● **Required work**
Repeat every record below exactly, omitting any pictures.

(Collection entries)
==========

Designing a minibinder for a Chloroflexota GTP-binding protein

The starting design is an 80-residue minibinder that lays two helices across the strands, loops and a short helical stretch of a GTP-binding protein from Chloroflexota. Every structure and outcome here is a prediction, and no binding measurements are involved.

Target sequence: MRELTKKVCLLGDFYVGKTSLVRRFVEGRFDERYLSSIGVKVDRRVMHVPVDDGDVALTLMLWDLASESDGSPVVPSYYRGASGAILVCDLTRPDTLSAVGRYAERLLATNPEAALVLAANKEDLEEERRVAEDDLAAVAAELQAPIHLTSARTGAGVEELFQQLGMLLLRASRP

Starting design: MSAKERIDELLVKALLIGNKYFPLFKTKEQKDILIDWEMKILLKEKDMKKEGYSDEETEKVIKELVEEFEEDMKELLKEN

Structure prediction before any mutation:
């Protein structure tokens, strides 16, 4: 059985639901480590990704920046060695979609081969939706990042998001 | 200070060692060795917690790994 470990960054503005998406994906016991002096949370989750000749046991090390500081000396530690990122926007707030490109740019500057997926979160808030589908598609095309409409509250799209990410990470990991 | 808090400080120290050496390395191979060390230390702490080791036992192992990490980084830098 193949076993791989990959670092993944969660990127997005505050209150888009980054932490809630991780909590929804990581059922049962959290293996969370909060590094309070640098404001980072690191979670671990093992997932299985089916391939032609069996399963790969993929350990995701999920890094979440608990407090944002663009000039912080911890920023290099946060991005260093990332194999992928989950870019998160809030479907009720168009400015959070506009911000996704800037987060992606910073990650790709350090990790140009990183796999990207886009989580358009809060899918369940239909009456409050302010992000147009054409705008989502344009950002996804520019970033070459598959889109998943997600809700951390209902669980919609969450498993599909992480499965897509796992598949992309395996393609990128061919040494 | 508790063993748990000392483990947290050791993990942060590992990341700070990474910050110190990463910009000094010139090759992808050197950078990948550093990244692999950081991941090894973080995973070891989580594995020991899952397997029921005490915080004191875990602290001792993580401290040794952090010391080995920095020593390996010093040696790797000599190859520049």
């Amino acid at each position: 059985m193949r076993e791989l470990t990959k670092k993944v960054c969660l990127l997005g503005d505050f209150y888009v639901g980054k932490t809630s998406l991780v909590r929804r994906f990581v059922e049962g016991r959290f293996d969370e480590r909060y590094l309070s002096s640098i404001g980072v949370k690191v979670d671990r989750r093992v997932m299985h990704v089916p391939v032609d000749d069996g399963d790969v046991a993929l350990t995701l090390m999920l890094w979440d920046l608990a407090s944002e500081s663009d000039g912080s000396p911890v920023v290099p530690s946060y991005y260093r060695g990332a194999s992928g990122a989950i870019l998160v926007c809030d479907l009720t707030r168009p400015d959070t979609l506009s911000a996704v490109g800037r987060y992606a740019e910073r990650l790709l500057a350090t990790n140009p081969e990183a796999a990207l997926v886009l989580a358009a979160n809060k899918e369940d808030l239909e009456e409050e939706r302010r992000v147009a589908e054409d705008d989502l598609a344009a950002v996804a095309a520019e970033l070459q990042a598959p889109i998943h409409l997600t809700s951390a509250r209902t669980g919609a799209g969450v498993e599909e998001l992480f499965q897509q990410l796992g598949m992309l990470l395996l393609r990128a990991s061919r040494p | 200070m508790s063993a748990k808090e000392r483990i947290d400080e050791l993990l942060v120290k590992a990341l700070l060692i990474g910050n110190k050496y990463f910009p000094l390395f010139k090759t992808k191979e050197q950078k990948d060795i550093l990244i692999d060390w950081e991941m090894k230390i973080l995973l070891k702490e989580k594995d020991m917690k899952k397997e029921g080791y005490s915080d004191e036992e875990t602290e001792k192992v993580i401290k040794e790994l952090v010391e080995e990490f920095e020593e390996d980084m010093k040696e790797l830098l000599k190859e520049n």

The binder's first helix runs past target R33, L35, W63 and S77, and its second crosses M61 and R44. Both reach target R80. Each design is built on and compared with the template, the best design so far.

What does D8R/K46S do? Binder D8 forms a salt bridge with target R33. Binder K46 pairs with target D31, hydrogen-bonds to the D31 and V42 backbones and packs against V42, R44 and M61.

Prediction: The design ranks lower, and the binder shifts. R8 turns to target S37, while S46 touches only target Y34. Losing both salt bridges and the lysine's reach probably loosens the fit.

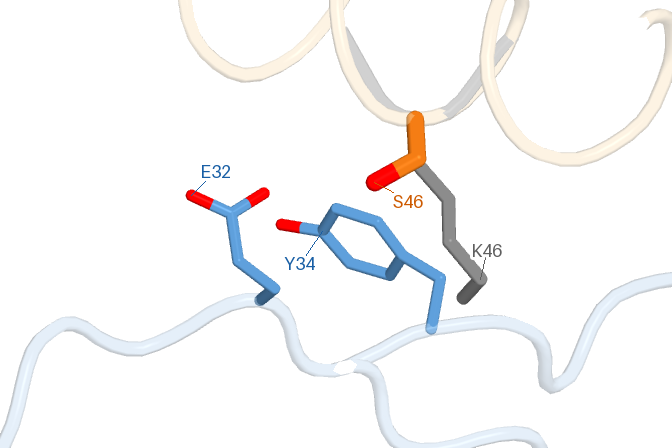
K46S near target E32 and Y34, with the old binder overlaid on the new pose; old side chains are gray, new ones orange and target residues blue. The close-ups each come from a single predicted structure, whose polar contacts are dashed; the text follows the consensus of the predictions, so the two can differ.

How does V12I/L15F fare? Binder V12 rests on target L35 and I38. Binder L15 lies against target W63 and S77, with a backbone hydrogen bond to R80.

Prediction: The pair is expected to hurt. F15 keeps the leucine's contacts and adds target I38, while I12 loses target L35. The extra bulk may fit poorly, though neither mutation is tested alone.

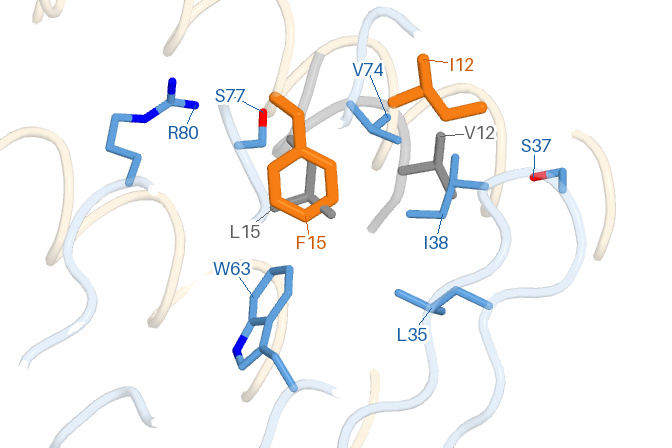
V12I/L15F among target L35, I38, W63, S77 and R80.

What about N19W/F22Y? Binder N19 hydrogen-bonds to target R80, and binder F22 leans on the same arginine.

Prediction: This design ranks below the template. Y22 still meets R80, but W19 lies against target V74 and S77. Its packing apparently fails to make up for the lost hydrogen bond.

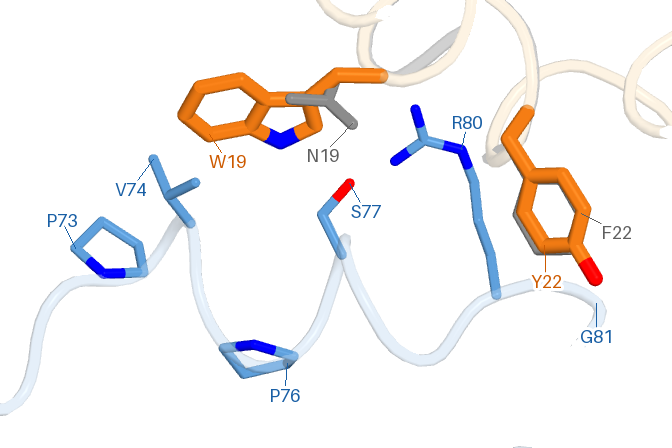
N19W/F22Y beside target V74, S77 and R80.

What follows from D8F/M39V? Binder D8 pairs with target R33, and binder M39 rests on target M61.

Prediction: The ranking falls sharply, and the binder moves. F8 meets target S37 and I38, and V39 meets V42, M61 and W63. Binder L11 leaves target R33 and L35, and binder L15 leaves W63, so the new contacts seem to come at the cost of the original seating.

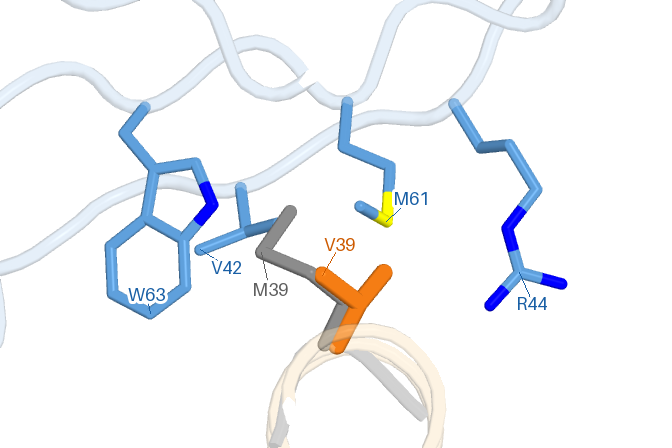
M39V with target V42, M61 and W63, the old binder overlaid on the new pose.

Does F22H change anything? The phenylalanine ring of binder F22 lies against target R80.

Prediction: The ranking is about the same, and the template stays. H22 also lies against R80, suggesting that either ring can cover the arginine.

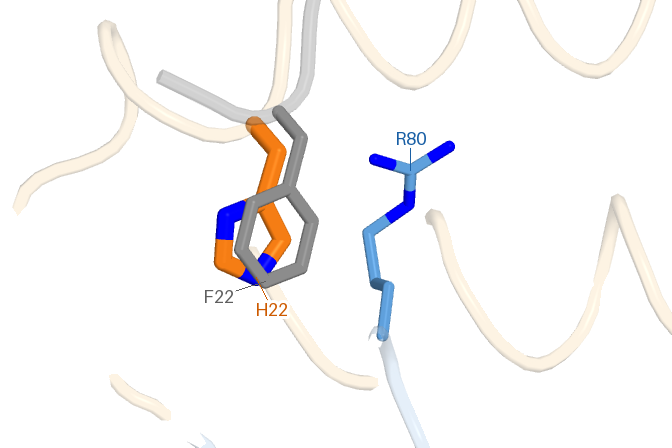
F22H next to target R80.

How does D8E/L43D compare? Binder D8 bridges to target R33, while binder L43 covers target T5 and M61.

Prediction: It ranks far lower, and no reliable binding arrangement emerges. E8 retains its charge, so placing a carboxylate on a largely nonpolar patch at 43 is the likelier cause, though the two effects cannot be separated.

==========

● **Output for this exercise**
Designing a minibinder for a Chloroflexota GTP-binding protein

The starting design is an 80-residue minibinder that lays two helices across the strands, loops and a short helical stretch of a GTP-binding protein from Chloroflexota. Every structure and outcome here is a prediction, and no binding measurements are involved.

Target sequence: MRELTKKVCLLGDFYVGKTSLVRRFVEGRFDERYLSSIGVKVDRRVMHVPVDDGDVALTLMLWDLASESDGSPVVPSYYRGASGAILVCDLTRPDTLSAVGRYAERLLATNPEAALVLAANKEDLEEERRVAEDDLAAVAAELQAPIHLTSARTGAGVEELFQQLGMLLLRASRP

Starting design: MSAKERIDELLVKALLIGNKYFPLFKTKEQKDILIDWEMKILLKEKDMKKEGYSDEETEKVIKELVEEFEEDMKELLKEN

Structure prediction before any mutation:
């Protein structure tokens, strides 16, 4: 059985639901480590990704920046060695979609081969939706990042998001 | 200070060692060795917690790994 470990960054503005998406994906016991002096949370989750000749046991090390500081000396530690990122926007707030490109740019500057997926979160808030589908598609095309409409509250799209990410990470990991 | 808090400080120290050496390395191979060390230390702490080791036992192992990490980084830098 193949076993791989990959670092993944969660990127997005505050209150888009980054932490809630991780909590929804990581059922049962959290293996969370909060590094309070640098404001980072690191979670671990093992997932299985089916391939032609069996399963790969993929350990995701999920890094979440608990407090944002663009000039912080911890920023290099946060991005260093990332194999992928989950870019998160809030479907009720168009400015959070506009911000996704800037987060992606910073990650790709350090990790140009990183796999990207886009989580358009809060899918369940239909009456409050302010992000147009054409705008989502344009950002996804520019970033070459598959889109998943997600809700951390209902669980919609969450498993599909992480499965897509796992598949992309395996393609990128061919040494 | 508790063993748990000392483990947290050791993990942060590992990341700070990474910050110190990463910009000094010139090759992808050197950078990948550093990244692999950081991941090894973080995973070891989580594995020991899952397997029921005490915080004191875990602290001792993580401290040794952090010391080995920095020593390996010093040696790797000599190859520049």
């Amino acid at each position: 059985m193949r076993e791989l470990t990959k670092k993944v960054c969660l990127l997005g503005d505050f209150y888009v639901g980054k932490t809630s998406l991780v909590r929804r994906f990581v059922e049962g016991r959290f293996d969370e480590r909060y590094l309070s002096s640098i404001g980072v949370k690191v979670d671990r989750r093992v997932m299985h990704v089916p391939v032609d000749d069996g399963d790969v046991a993929l350990t995701l090390m999920l890094w979440d920046l608990a407090s944002e500081s663009d000039g912080s000396p911890v920023v290099p530690s946060y991005y260093r060695g990332a194999s992928g990122a989950i870019l998160v926007c809030d479907l009720t707030r168009p400015d959070t979609l506009s911000a996704v490109g800037r987060y992606a740019e910073r990650l790709l500057a350090t990790n140009p081969e990183a796999a990207l997926v886009l989580a358009a979160n809060k899918e369940d808030l239909e009456e409050e939706r302010r992000v147009a589908e054409d705008d989502l598609a344009a950002v996804a095309a520019e970033l070459q990042a598959p889109i998943h409409l997600t809700s951390a509250r209902t669980g919609a799209g969450v498993e599909e998001l992480f499965q897509q990410l796992g598949m992309l990470l395996l393609r990128a990991s061919r040494p | 200070m508790s063993a748990k808090e000392r483990i947290d400080e050791l993990l942060v120290k590992a990341l700070l060692i990474g910050n110190k050496y990463f910009p000094l390395f010139k090759t992808k191979e050197q950078k990948d060795i550093l990244i692999d060390w950081e991941m090894k230390i973080l995973l070891k702490e989580k594995d020991m917690k899952k397997e029921g080791y005490s915080d004191e036992e875990t602290e001792k192992v993580i401290k040794e790994l952090v010391e080995e990490f920095e020593e390996d980084m010093k040696e790797l830098l000599k190859e520049n």

The binder's first helix runs past target R33, L35, W63 and S77, and its second crosses M61 and R44. Both reach target R80. Each design is built on and compared with the template, the best design so far.

What does D8R/K46S do? Binder D8 forms a salt bridge with target R33. Binder K46 pairs with target D31, hydrogen-bonds to the D31 and V42 backbones and packs against V42, R44 and M61.

Prediction: The design ranks lower, and the binder shifts. R8 turns to target S37, while S46 touches only target Y34. Losing both salt bridges and the lysine's reach probably loosens the fit.

K46S near target E32 and Y34, with the old binder overlaid on the new pose; old side chains are gray, new ones orange and target residues blue. The close-ups each come from a single predicted structure, whose polar contacts are dashed; the text follows the consensus of the predictions, so the two can differ.

How does V12I/L15F fare? Binder V12 rests on target L35 and I38. Binder L15 lies against target W63 and S77, with a backbone hydrogen bond to R80.

Prediction: The pair is expected to hurt. F15 keeps the leucine's contacts and adds target I38, while I12 loses target L35. The extra bulk may fit poorly, though neither mutation is tested alone.

V12I/L15F among target L35, I38, W63, S77 and R80.

What about N19W/F22Y? Binder N19 hydrogen-bonds to target R80, and binder F22 leans on the same arginine.

Prediction: This design ranks below the template. Y22 still meets R80, but W19 lies against target V74 and S77. Its packing apparently fails to make up for the lost hydrogen bond.

N19W/F22Y beside target V74, S77 and R80.

What follows from D8F/M39V? Binder D8 pairs with target R33, and binder M39 rests on target M61.

Prediction: The ranking falls sharply, and the binder moves. F8 meets target S37 and I38, and V39 meets V42, M61 and W63. Binder L11 leaves target R33 and L35, and binder L15 leaves W63, so the new contacts seem to come at the cost of the original seating.

M39V with target V42, M61 and W63, the old binder overlaid on the new pose.

Does F22H change anything? The phenylalanine ring of binder F22 lies against target R80.

Prediction: The ranking is about the same, and the template stays. H22 also lies against R80, suggesting that either ring can cover the arginine.

F22H next to target R80.

How does D8E/L43D compare? Binder D8 bridges to target R33, while binder L43 covers target T5 and M61.

Prediction: It ranks far lower, and no reliable binding arrangement emerges. E8 retains its charge, so placing a carboxylate on a largely nonpolar patch at 43 is the likelier cause, though the two effects cannot be separated.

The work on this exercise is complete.